Provided information: Begin
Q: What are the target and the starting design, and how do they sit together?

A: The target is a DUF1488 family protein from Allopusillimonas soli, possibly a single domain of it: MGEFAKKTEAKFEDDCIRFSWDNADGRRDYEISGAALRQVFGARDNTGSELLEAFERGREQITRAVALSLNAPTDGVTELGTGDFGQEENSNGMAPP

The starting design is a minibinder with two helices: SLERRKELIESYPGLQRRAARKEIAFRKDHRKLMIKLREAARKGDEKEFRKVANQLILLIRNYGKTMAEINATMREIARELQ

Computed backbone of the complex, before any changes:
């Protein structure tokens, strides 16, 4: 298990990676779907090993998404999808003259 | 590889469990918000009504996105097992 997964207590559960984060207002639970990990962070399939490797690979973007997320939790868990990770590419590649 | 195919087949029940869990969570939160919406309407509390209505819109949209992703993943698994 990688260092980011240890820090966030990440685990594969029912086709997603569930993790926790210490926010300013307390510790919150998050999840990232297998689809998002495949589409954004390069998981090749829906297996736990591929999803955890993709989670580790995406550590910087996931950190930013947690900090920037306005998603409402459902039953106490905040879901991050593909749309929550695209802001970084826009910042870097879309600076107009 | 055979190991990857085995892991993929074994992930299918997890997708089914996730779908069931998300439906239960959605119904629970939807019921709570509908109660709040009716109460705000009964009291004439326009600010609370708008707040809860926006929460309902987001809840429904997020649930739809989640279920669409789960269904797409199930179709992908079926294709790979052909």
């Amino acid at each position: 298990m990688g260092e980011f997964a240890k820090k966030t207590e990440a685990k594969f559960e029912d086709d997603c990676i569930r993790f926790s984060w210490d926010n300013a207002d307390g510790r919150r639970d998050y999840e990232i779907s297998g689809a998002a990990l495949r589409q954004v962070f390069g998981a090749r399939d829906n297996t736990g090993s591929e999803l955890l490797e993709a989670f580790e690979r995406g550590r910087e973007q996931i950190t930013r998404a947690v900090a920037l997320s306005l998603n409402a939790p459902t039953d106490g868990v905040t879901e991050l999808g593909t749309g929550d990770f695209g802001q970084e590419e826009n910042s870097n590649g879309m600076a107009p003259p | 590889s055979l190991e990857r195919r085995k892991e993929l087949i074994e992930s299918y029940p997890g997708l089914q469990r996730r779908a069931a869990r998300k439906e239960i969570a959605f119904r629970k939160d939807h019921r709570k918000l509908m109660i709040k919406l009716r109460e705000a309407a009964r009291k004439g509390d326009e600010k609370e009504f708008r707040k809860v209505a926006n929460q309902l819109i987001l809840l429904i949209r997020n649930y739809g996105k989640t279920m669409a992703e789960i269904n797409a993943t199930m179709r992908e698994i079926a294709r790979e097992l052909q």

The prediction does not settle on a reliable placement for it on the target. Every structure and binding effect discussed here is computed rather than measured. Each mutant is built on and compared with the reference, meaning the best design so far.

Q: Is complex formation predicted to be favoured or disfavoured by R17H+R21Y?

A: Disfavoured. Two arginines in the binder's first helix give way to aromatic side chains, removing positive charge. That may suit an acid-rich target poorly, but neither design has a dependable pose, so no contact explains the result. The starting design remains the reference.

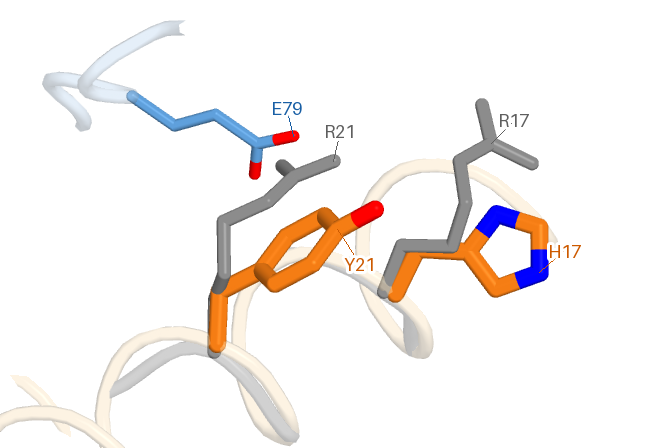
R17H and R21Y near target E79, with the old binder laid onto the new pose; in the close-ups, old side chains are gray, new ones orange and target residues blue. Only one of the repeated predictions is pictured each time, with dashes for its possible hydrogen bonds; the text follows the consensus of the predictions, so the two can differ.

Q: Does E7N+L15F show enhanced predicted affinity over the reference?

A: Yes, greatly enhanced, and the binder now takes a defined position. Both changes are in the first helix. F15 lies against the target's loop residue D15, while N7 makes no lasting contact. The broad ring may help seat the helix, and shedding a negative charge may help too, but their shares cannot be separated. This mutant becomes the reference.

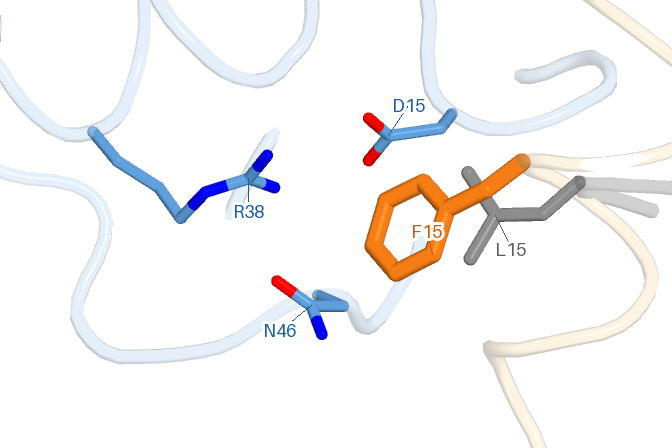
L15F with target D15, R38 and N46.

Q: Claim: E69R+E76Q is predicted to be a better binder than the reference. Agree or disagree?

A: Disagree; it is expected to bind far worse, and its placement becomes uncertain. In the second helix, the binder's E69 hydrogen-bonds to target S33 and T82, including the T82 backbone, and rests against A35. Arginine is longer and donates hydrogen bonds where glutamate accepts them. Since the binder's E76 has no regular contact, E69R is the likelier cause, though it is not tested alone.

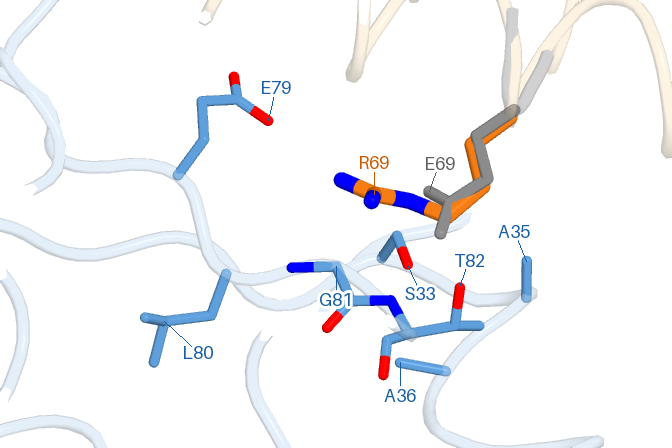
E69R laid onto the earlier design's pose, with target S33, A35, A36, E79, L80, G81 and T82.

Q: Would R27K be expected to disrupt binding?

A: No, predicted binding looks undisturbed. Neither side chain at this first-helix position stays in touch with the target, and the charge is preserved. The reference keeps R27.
Provided information: End
Task instructions: Exact reproduction is required. Give the lines of the data from its first line through the line containing "Computed backbone of", and no others.

Response to this task:
Q: What are the target and the starting design, and how do they sit together?

A: The target is a DUF1488 family protein from Allopusillimonas soli, possibly a single domain of it: MGEFAKKTEAKFEDDCIRFSWDNADGRRDYEISGAALRQVFGARDNTGSELLEAFERGREQITRAVALSLNAPTDGVTELGTGDFGQEENSNGMAPP

The starting design is a minibinder with two helices: SLERRKELIESYPGLQRRAARKEIAFRKDHRKLMIKLREAARKGDEKEFRKVANQLILLIRNYGKTMAEINATMREIARELQ

Computed backbone of the complex, before any changes:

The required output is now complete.